Джон задумчиво разглядывал узкие церковные окна и пытался понять, что могло побудить Якоба Фуггера к такому предписанию.
– Много, однако ж, ходатайств за его душу было произнесено за пятьсот-то лет, а?
– Еще бы. Сомневаюсь, чтобы за чью-нибудь душу молились больше, чем за Якоба Фуггера и его братьев.
Джон был подавлен этим представлением.
– Странно, да? Что же такого он натворил, что ему потребовалось столько молитв за спасение его души?
– Не думаю, что им двигало это, – сказала Урсула. – Скорее всего, он и в религиозных вопросах мыслил как купец. Если одна молитва за тебя – хорошо, то много – лучше. И он нашел путь – и при жизни, и в смерти – получить того, что хотел, больше, чем любой другой. Якоб Фуггер хотел и на небе быть богатым человеком, все очень просто.

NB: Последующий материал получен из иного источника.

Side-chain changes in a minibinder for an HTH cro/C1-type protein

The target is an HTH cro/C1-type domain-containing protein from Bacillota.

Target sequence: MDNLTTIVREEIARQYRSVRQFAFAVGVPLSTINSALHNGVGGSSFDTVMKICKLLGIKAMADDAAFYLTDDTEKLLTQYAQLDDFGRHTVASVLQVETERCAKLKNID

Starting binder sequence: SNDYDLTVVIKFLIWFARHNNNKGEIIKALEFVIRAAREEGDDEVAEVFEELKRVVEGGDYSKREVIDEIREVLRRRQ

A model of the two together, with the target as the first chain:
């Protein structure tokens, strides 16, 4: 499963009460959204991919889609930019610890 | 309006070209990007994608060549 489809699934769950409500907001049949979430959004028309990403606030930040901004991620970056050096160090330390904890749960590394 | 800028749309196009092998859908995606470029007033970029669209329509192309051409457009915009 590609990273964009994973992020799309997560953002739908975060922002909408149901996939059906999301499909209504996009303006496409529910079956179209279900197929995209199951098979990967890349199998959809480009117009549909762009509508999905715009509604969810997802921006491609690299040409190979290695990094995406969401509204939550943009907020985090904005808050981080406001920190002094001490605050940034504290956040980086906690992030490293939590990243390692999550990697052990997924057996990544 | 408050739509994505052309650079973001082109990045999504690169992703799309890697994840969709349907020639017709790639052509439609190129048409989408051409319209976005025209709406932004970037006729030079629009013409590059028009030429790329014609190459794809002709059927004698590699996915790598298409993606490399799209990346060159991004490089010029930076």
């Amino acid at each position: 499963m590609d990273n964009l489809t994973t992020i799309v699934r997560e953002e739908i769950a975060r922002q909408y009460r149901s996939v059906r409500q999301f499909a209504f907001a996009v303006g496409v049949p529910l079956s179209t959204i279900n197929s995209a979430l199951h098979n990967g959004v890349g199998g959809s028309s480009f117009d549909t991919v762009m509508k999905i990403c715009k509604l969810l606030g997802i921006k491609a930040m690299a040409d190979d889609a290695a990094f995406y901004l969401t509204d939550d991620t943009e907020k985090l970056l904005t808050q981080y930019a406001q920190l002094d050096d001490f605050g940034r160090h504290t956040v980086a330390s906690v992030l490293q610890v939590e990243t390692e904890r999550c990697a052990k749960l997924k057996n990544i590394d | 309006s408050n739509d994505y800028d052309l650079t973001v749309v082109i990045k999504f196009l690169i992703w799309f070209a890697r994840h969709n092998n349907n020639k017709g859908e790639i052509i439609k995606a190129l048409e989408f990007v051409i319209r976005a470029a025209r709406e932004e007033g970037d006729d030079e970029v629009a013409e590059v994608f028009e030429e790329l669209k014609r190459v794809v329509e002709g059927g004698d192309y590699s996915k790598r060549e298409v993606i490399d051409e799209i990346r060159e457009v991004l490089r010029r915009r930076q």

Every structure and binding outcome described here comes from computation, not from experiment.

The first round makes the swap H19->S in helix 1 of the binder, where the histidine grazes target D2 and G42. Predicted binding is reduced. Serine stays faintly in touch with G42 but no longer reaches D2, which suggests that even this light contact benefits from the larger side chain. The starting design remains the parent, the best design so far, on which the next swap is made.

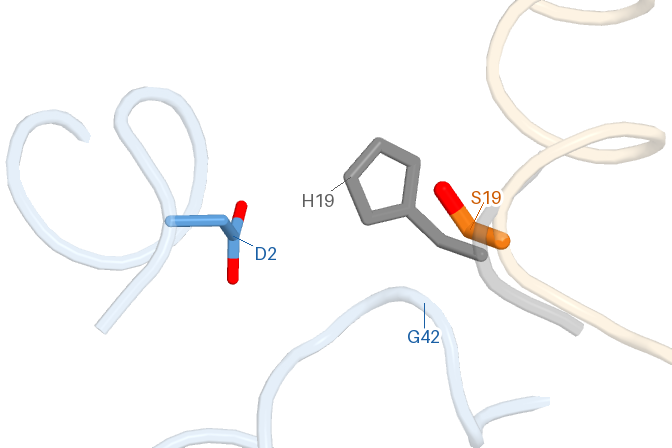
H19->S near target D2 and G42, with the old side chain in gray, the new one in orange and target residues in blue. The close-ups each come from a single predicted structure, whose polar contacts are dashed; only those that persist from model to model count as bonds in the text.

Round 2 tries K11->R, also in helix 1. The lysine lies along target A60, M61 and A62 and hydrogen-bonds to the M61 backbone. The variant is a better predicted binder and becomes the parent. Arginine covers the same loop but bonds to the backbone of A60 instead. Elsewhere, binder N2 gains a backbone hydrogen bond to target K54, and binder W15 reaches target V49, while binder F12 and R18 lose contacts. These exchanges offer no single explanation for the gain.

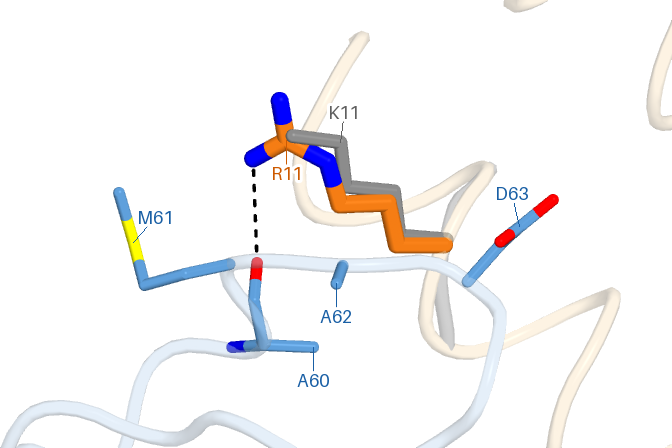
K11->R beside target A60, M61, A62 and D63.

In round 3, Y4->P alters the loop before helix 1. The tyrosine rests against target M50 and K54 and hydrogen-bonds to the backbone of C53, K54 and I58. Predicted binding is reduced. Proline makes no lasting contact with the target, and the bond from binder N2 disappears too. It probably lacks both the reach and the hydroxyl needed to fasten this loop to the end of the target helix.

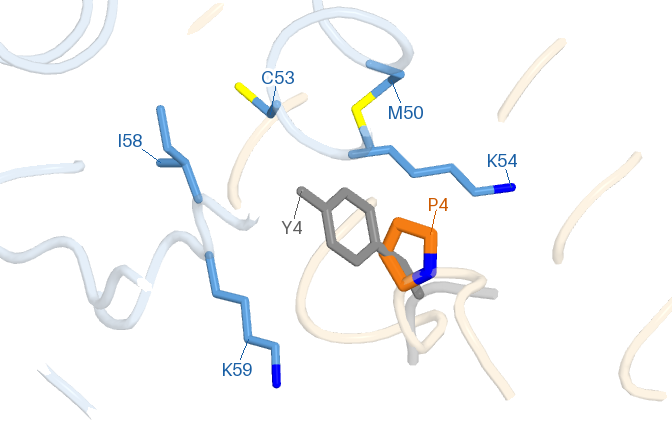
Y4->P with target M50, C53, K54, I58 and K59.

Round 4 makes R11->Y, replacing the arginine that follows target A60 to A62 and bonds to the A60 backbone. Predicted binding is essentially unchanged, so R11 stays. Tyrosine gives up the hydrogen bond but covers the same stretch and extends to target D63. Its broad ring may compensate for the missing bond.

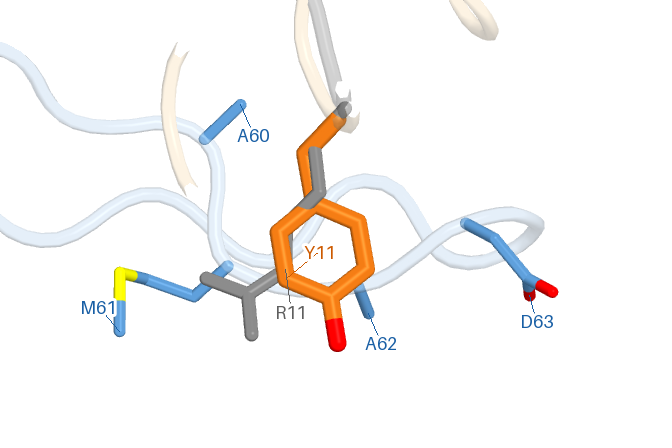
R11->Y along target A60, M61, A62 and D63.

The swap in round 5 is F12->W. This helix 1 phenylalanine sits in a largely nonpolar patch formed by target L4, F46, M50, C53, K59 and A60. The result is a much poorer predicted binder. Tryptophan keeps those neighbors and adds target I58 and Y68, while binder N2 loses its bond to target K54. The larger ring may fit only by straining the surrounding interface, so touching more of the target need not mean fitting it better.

К вечеру этого трудного дня у Джона появилось чувство, что Фуггеры и до сих пор вездесущи в Аугсбурге. Они поднимались на башню, обходили исторические переулки и фрагменты городских стен, были в Золотом Зале ратуши, где в смежном помещении была устроена выставка, информирующая о невероятных размерах экономической империи, которую Фуггеры выстроили по всему миру, вплоть до только что открытой тогда Южной Америки. Они осмотрели бывший центральный штаб концерна, те самые дома Фуггера на Максимилиан-штрассе, мимо которых они уже проходили утром и вблизи которых завтракали. Теперь в них размещались Банк Фуггеров и роскошный отель, войти в который Джону показалось рискованным; переночевали они в другом, более скромном отеле, где никому не нужно было показывать паспорт и где они могли записать себя как Джон и Урсула Фален.